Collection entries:
╭──
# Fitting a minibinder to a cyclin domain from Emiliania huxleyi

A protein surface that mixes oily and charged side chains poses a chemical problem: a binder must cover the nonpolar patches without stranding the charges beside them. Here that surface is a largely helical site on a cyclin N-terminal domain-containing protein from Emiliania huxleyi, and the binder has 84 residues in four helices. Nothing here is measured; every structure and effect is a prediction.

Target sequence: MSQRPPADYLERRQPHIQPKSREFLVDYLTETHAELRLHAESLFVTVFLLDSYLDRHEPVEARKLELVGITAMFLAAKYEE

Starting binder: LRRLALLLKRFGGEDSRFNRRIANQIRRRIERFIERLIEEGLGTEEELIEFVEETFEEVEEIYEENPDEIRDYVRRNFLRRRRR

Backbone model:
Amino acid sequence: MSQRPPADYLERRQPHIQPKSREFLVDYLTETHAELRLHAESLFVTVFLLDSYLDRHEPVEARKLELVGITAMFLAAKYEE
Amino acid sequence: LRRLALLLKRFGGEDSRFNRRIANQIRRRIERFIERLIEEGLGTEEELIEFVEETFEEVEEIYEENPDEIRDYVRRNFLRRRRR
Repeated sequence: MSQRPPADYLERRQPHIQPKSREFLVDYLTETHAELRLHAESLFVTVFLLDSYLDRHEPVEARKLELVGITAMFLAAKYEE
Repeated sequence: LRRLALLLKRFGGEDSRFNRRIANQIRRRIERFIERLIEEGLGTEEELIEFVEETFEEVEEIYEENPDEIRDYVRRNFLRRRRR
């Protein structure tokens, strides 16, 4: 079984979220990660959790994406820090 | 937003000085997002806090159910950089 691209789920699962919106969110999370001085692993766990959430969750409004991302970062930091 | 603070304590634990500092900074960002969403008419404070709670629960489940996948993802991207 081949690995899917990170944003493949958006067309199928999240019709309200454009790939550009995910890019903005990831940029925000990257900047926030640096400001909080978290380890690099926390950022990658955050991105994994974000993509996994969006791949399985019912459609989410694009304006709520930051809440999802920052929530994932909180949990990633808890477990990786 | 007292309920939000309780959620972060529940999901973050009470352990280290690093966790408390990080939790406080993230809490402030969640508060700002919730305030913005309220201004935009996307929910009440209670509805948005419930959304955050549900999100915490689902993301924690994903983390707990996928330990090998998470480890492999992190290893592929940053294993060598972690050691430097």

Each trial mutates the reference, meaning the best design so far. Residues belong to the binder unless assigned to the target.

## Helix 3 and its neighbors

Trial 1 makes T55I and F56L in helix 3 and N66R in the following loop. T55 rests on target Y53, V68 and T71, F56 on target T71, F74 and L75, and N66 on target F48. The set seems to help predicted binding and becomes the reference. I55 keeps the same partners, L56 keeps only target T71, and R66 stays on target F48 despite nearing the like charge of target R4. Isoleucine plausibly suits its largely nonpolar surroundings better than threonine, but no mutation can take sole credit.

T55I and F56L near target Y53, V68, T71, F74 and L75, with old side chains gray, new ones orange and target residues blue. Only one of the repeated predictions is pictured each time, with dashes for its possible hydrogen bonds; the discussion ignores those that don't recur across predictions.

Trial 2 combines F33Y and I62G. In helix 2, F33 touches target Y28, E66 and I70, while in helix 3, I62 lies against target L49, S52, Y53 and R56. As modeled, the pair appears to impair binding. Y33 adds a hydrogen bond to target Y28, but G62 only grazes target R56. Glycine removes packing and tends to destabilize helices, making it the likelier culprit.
╰──
- [Your instructions] Going back to the entries above, set down exactly the lines that begin at the one with "structure tokens, strides" and end at the one with "## Helix 3 and its neighbors", both included, and nothing else.

- [Reply]
């Protein structure tokens, strides 16, 4: 079984979220990660959790994406820090 | 937003000085997002806090159910950089 691209789920699962919106969110999370001085692993766990959430969750409004991302970062930091 | 603070304590634990500092900074960002969403008419404070709670629960489940996948993802991207 081949690995899917990170944003493949958006067309199928999240019709309200454009790939550009995910890019903005990831940029925000990257900047926030640096400001909080978290380890690099926390950022990658955050991105994994974000993509996994969006791949399985019912459609989410694009304006709520930051809440999802920052929530994932909180949990990633808890477990990786 | 007292309920939000309780959620972060529940999901973050009470352990280290690093966790408390990080939790406080993230809490402030969640508060700002919730305030913005309220201004935009996307929910009440209670509805948005419930959304955050549900999100915490689902993301924690994903983390707990996928330990090998998470480890492999992190290893592929940053294993060598972690050691430097």

Each trial mutates the reference, meaning the best design so far. Residues belong to the binder unless assigned to the target.

## Helix 3 and its neighbors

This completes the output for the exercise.